Il movimento va da quello scattoso e robotico, a quello (apparentemente) incontrollato e comicamente forsennato, passando per gestualità che ricordano il codice Morse e scontri uomo-donna a metà tra lotta marziale e sesso tantrico. Il non-movimento fissa ripetutamente gli interpreti nei fermi immagine tipici del teatro di Castello. Unico frangente tradizionalmente coreografico, su “brano” scritto in Armenia dalla nostra rockstar (riferimento parodico a Simón nel deserto di Buñuel) si trasforma, anche a livello vocale, in simulazione di rapporto sessuale tra scimmie, lasciando lui e le due ballerine stremati e ansimanti. Il sesso c’è, ovviamente, animalesco, come qui, ma soprattutto declinato in sensualità, affidata a gesti, movimenti, atteggiamenti che sono esclusivamente delle interpreti femminili.
Insomma, come da citazione di Laban cara a Castello, «è danza tutto ciò che attiene alle potenzialità espressive del corpo umano», dunque, a rigor di logica, anche la voce. Ingrediente fondamentale in Castello, già condotta alle massime potenzialità in Carne trita, l’espressione vocale raggiunge in Alfa, livelli straordinari. La declamazione della parola, presente e pregnante nello spettacolo, proprio come il movimento, spazia tra i toni più disparati: il metallico da voce computerizzata, l’acuto, il basso e sensuale. Poi i versi, onomatopeici, animaleschi, catarrali, espressione delle parti meno “nobili” del corpo. Ma ciò che è davvero sorprendente è il tessuto vocale e musicale affidato alle tre interpreti/coriste. Che siano cicaleggi, vocalizzi, gridi, parole, le loro voci toccano una gamma vastissima di tonalità, timbri e colori restando però, negli ensamble, perfettamente armonizzate. Trama vocale che è vera e propria musica dal vivo, accompagnata, a più riprese, da un tamburo percosso dallo stesso Castello.
A tale e tanta varietà risponde un assetto di luci, capace di variegare la scenografia illuminandone, di volta in volta, punti diversi, con intensità e colore continuamente mutevoli.
Ma il flusso ininterrotto di sollecitazioni, spunti lasciati sospesi e poi ripresi, provocazioni, trova una propria organicità nel filo drammaturgico del lavoro, nel suo tema portante: la rappresentazione, con relativa, sottintesa e ironica denuncia, di uno standard, quello del “maschio”, cui la società impone caratteristiche stereotipate, quasi imperativi morali; di questo l’elenco numerato delle interminabili qualità richieste a un uomo e ripreso a intermittenza durante tutto lo spettacolo – esilarante Mariano Nieddu – è rappresentazione più che esplicita.

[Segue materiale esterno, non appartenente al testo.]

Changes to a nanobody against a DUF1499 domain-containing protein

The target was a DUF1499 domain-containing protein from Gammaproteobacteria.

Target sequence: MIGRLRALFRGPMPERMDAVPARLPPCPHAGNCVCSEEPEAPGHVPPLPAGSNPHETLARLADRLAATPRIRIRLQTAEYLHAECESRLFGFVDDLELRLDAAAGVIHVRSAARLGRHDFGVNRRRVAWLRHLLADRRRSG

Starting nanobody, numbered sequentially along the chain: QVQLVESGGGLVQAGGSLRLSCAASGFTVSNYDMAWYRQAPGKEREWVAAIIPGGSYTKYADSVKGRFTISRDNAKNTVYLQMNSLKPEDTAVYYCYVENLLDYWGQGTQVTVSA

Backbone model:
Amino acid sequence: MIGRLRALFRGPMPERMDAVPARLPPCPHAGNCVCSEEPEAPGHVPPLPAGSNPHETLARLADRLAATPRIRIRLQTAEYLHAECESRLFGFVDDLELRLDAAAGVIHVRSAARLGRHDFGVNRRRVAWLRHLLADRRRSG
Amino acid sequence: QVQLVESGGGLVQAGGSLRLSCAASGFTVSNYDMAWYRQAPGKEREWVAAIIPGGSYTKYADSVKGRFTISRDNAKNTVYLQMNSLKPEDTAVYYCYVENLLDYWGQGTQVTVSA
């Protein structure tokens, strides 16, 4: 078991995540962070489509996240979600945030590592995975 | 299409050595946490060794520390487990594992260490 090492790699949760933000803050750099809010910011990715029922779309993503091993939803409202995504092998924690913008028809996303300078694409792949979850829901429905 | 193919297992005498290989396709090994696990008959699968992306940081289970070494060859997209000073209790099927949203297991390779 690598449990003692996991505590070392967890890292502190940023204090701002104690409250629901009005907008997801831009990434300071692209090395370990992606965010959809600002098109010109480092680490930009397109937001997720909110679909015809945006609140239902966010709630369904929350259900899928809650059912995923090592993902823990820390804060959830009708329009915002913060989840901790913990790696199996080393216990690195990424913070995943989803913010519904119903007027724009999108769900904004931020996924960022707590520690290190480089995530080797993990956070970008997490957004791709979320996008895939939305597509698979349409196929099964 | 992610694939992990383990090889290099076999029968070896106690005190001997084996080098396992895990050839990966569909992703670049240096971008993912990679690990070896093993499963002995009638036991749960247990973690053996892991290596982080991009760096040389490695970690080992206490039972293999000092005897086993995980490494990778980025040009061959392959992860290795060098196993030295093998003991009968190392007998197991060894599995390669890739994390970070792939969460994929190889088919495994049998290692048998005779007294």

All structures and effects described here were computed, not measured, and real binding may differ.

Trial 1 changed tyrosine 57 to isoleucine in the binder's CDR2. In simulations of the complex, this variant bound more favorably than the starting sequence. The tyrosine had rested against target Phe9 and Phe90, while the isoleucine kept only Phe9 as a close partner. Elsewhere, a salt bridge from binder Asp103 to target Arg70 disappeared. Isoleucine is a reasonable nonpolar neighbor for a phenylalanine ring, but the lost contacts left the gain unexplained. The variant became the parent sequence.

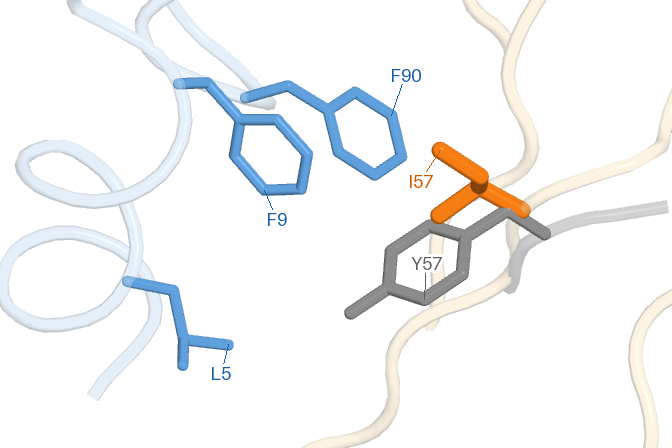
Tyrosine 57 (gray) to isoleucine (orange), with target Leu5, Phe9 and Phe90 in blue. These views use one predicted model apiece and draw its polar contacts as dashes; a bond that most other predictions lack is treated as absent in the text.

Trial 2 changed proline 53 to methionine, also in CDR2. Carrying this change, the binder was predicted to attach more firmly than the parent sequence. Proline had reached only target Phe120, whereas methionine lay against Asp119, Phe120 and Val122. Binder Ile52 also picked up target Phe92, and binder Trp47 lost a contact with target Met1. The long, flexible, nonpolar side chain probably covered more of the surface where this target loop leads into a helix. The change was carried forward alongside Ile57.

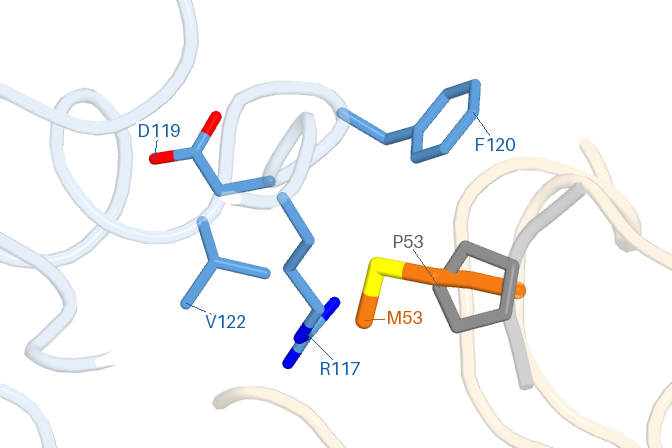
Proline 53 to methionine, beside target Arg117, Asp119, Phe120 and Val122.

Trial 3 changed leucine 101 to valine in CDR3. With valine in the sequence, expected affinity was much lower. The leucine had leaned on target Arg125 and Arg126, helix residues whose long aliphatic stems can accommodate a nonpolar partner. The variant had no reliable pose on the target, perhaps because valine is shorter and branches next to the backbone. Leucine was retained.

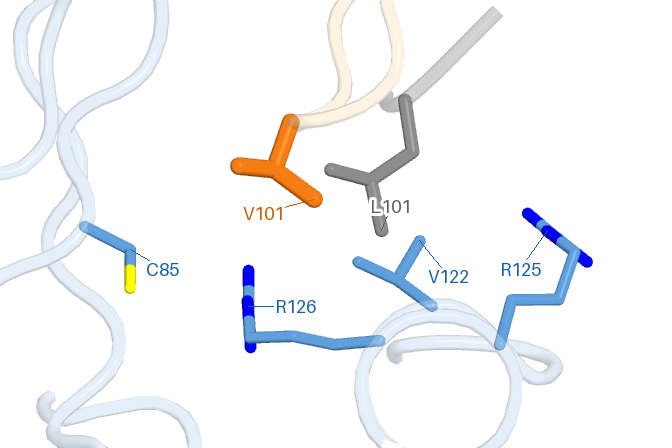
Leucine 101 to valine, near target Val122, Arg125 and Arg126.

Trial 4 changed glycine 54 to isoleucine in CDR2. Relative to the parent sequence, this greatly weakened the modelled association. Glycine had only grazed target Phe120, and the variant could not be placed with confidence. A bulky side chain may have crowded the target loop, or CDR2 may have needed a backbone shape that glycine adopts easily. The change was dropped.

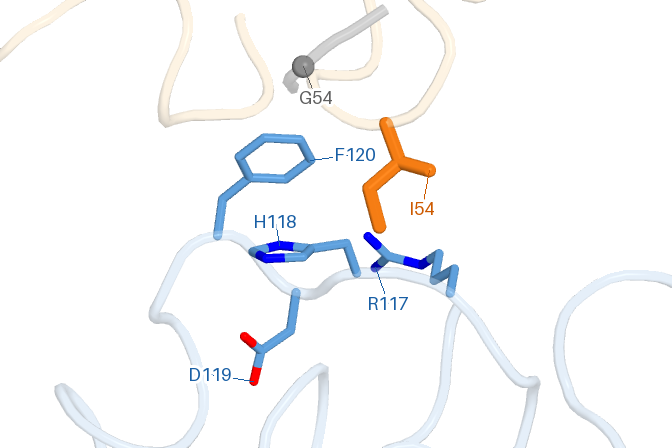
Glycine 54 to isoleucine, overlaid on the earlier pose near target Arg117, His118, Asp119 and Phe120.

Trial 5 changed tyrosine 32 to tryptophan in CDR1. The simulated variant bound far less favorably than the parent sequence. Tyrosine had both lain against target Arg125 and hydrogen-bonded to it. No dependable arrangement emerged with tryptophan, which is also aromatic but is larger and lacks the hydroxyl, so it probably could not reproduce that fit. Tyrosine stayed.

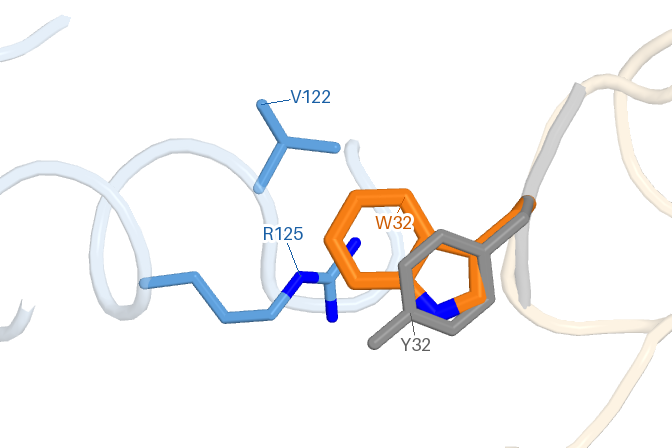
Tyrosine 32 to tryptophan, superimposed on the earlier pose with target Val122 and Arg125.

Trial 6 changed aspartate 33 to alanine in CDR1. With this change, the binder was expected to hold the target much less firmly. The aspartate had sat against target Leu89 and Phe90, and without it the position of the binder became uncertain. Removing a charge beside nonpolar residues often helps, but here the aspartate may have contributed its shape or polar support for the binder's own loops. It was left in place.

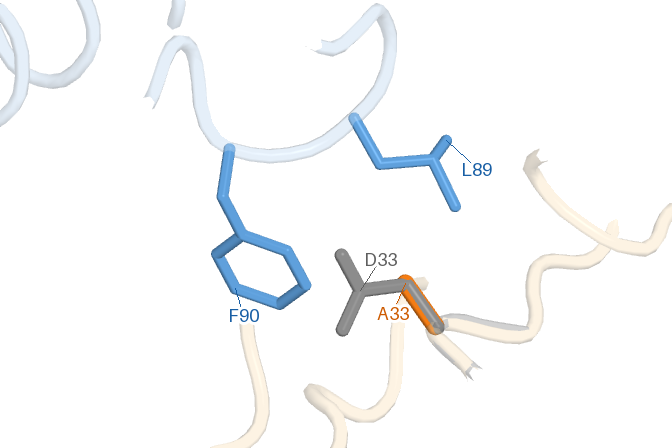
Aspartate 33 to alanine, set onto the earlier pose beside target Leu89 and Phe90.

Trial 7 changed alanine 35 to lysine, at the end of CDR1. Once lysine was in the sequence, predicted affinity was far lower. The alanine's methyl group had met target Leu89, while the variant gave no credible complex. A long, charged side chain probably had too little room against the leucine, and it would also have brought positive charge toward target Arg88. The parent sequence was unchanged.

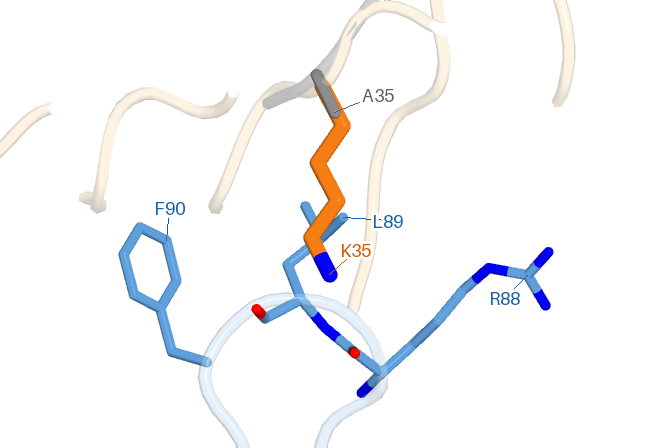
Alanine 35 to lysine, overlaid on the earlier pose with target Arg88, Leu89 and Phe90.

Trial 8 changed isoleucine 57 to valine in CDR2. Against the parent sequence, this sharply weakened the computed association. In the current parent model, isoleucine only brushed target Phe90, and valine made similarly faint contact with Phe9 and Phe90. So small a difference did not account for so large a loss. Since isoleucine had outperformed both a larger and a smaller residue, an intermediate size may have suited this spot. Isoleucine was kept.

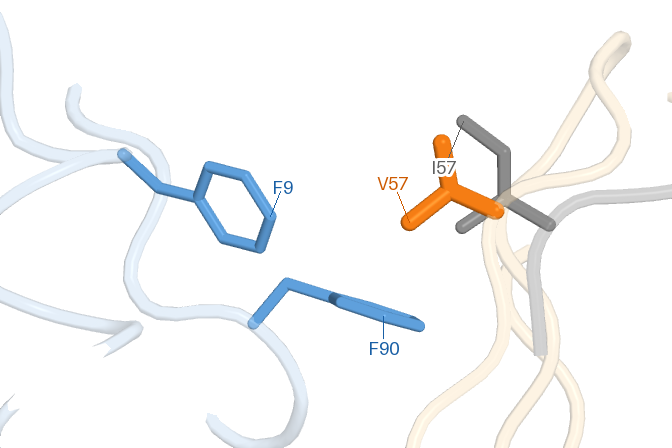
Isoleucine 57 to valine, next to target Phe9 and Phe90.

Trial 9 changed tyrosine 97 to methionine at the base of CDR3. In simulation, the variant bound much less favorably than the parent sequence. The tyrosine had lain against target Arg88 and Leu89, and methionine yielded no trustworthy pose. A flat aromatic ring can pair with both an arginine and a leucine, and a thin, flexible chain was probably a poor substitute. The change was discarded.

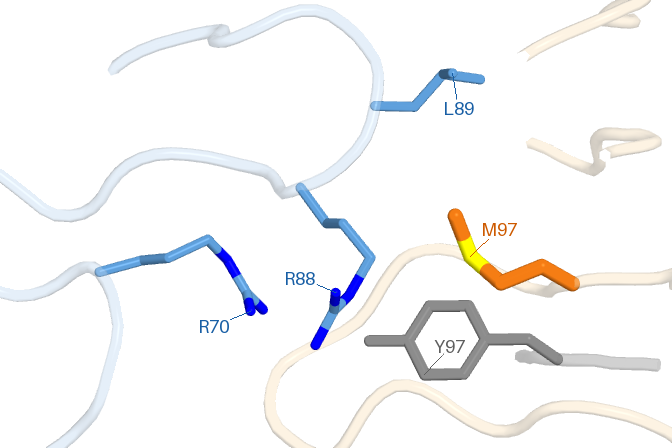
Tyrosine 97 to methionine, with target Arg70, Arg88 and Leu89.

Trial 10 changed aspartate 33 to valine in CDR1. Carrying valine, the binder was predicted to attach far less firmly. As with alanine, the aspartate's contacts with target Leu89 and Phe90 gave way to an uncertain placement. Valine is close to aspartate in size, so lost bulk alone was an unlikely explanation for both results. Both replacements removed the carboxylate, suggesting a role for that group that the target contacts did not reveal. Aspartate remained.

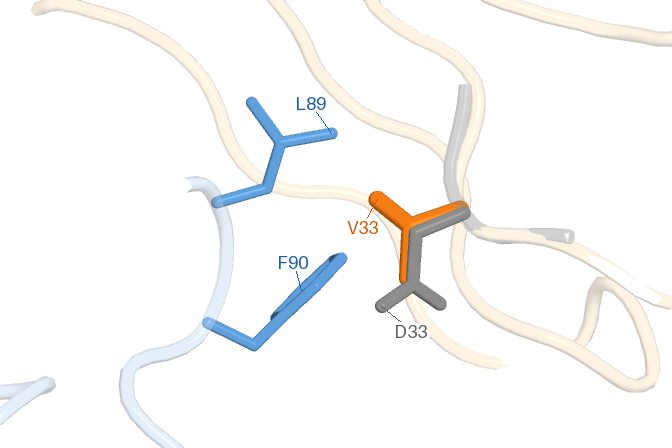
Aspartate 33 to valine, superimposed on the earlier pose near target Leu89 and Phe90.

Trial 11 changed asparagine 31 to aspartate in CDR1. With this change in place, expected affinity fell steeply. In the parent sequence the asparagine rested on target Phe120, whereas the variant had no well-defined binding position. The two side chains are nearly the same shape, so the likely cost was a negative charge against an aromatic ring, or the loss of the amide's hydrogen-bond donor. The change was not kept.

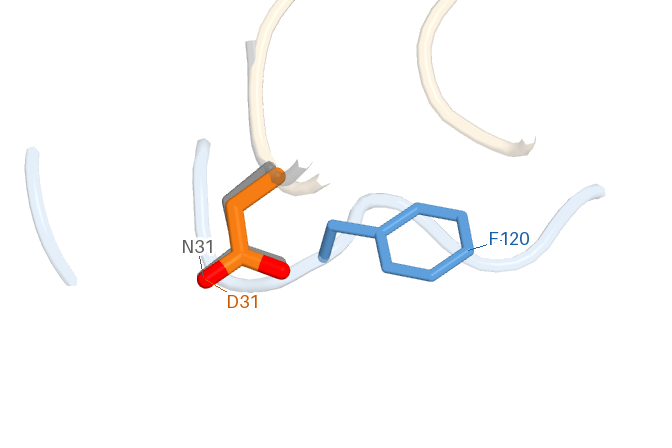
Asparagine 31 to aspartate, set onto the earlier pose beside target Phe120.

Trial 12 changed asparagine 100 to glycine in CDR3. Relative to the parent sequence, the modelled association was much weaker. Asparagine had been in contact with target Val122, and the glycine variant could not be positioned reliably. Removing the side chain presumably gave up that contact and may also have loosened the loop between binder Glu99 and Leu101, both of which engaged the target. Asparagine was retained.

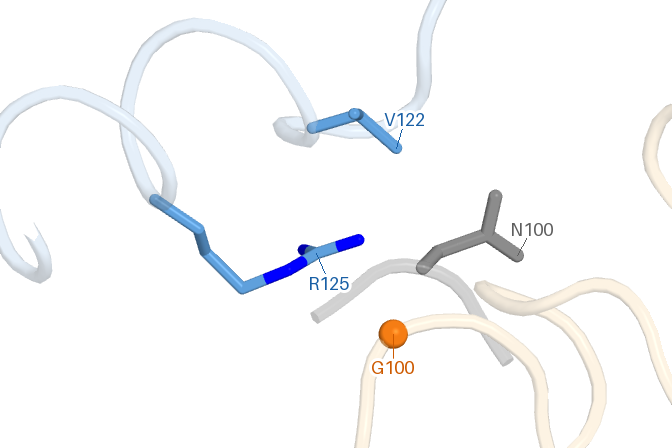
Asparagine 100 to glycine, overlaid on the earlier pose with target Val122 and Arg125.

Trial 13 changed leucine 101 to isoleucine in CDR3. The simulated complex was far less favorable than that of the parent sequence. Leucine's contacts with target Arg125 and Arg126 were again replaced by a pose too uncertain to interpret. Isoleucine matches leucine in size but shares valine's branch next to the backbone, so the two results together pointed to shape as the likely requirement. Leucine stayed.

La collocazione artistica di Castello, dunque, il suo essere insieme politico, perché costantemente attento alla polis, e disimpegnato, perché riluttante ad accettarne gli schemi, trova in Alfa un’ulteriore conferma. E la trova tanto nella parte maschile quanto in quella femminile del lavoro. Gli appunti raccolti coinvolgono anche e, forse, soprattutto le donne alle quali, tutto sommato, pare essere affidata la vera struttura portante del lavoro, a livello sia formale che concettuale.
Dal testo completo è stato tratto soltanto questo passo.